## ACTION ITEM:
Give again the line that contains "## Round 4: Gly50", plus every line after it to the end of the records, unchanged.

(Collection entries)
►

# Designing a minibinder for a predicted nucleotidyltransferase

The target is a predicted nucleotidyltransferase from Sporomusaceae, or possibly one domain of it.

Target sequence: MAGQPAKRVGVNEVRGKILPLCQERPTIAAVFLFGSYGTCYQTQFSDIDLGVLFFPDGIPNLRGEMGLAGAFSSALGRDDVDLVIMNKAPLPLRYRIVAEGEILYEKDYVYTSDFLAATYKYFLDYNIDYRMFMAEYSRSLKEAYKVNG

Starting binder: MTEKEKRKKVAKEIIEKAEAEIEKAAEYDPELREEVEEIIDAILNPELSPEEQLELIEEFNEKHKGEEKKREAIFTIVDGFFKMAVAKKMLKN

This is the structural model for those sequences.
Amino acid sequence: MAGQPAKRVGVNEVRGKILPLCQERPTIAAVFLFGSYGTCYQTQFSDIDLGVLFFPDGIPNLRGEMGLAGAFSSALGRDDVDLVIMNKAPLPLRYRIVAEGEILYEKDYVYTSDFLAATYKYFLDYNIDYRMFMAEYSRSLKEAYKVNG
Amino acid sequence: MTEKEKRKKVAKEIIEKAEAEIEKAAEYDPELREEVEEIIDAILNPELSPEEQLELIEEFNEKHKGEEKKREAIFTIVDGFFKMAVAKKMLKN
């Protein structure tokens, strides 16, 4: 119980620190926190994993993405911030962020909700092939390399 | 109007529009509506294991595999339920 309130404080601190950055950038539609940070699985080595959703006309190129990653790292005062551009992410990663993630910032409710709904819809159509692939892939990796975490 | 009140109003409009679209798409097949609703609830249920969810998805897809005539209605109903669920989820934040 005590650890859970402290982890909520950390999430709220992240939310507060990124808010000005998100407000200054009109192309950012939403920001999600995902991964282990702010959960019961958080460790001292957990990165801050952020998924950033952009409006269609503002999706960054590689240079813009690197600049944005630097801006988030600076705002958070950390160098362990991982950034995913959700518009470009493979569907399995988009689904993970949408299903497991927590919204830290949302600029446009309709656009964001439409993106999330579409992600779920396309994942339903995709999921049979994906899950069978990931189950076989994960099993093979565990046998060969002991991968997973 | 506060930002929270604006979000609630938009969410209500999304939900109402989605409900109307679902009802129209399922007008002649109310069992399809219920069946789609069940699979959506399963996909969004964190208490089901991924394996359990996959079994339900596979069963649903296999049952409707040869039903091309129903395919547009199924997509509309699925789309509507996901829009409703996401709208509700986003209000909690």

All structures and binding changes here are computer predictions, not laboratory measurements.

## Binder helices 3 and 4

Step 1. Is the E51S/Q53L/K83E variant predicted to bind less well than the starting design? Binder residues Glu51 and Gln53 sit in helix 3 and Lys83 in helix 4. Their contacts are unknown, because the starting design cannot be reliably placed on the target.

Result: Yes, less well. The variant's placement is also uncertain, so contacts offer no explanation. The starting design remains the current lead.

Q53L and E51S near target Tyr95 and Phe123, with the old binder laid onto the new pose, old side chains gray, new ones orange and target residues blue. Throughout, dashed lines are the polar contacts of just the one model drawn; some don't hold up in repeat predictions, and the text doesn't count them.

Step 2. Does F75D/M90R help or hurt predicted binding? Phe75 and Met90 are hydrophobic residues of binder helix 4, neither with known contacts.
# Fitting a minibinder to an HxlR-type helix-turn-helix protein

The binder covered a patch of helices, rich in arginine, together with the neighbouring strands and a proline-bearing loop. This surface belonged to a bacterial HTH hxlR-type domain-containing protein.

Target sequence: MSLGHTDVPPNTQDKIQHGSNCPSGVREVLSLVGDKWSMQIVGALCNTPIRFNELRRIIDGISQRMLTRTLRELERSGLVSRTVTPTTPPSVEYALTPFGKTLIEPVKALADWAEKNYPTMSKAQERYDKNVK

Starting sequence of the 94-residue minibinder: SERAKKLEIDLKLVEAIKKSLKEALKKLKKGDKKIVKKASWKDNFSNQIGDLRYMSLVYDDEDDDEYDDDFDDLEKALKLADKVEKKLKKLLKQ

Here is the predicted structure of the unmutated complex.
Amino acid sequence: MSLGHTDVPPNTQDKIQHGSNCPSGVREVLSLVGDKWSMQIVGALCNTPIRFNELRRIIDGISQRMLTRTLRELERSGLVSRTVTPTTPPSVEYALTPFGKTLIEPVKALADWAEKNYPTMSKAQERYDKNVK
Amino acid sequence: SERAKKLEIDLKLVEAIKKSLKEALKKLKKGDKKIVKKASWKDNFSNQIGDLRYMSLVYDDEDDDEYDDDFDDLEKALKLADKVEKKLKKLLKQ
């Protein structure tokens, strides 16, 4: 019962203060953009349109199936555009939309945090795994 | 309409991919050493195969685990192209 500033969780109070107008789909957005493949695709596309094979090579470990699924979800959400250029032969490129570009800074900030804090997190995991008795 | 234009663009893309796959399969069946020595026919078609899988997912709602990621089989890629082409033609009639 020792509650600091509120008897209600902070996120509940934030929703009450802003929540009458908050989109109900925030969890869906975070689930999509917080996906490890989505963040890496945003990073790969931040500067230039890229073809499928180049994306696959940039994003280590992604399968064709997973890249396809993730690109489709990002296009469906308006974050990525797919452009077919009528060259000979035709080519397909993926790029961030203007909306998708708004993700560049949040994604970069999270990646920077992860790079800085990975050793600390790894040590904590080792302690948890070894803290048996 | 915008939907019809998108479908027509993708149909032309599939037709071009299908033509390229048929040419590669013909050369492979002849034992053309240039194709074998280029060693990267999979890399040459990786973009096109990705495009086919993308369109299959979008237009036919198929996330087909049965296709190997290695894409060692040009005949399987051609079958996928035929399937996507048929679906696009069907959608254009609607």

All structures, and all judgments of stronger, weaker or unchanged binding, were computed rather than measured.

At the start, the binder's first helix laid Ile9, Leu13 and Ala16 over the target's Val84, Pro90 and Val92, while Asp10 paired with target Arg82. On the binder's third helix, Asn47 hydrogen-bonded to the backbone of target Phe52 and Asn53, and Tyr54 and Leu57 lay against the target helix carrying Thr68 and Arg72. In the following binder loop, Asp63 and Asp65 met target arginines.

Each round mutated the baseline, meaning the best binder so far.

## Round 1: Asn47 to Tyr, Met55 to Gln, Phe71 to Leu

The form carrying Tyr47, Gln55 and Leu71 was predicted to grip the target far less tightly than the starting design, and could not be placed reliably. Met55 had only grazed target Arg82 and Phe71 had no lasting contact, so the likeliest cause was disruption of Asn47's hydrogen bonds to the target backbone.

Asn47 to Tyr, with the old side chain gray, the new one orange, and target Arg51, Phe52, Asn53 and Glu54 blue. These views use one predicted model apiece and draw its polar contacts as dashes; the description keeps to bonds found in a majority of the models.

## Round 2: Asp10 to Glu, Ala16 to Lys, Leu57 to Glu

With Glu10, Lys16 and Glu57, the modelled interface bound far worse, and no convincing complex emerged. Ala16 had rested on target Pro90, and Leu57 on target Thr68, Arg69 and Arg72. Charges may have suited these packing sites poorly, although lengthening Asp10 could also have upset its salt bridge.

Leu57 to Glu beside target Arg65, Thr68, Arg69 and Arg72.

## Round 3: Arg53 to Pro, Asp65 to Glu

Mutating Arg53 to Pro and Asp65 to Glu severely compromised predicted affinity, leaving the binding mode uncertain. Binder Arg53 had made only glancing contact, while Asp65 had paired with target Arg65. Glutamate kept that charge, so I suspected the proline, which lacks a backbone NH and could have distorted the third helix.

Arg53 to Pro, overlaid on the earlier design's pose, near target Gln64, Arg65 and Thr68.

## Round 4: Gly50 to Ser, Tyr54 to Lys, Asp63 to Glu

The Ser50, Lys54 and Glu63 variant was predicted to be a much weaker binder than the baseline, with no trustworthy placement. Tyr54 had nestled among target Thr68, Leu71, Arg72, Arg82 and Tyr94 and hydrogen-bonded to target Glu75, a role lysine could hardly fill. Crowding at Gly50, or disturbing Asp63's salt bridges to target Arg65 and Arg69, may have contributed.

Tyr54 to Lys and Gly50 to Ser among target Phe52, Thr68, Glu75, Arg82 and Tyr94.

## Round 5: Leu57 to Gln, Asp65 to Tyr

◄

## OUTPUT FOR THIS TASK:
## Round 4: Gly50 to Ser, Tyr54 to Lys, Asp63 to Glu

The Ser50, Lys54 and Glu63 variant was predicted to be a much weaker binder than the baseline, with no trustworthy placement. Tyr54 had nestled among target Thr68, Leu71, Arg72, Arg82 and Tyr94 and hydrogen-bonded to target Glu75, a role lysine could hardly fill. Crowding at Gly50, or disturbing Asp63's salt bridges to target Arg65 and Arg69, may have contributed.

Tyr54 to Lys and Gly50 to Ser among target Phe52, Thr68, Glu75, Arg82 and Tyr94.

## Round 5: Leu57 to Gln, Asp65 to Tyr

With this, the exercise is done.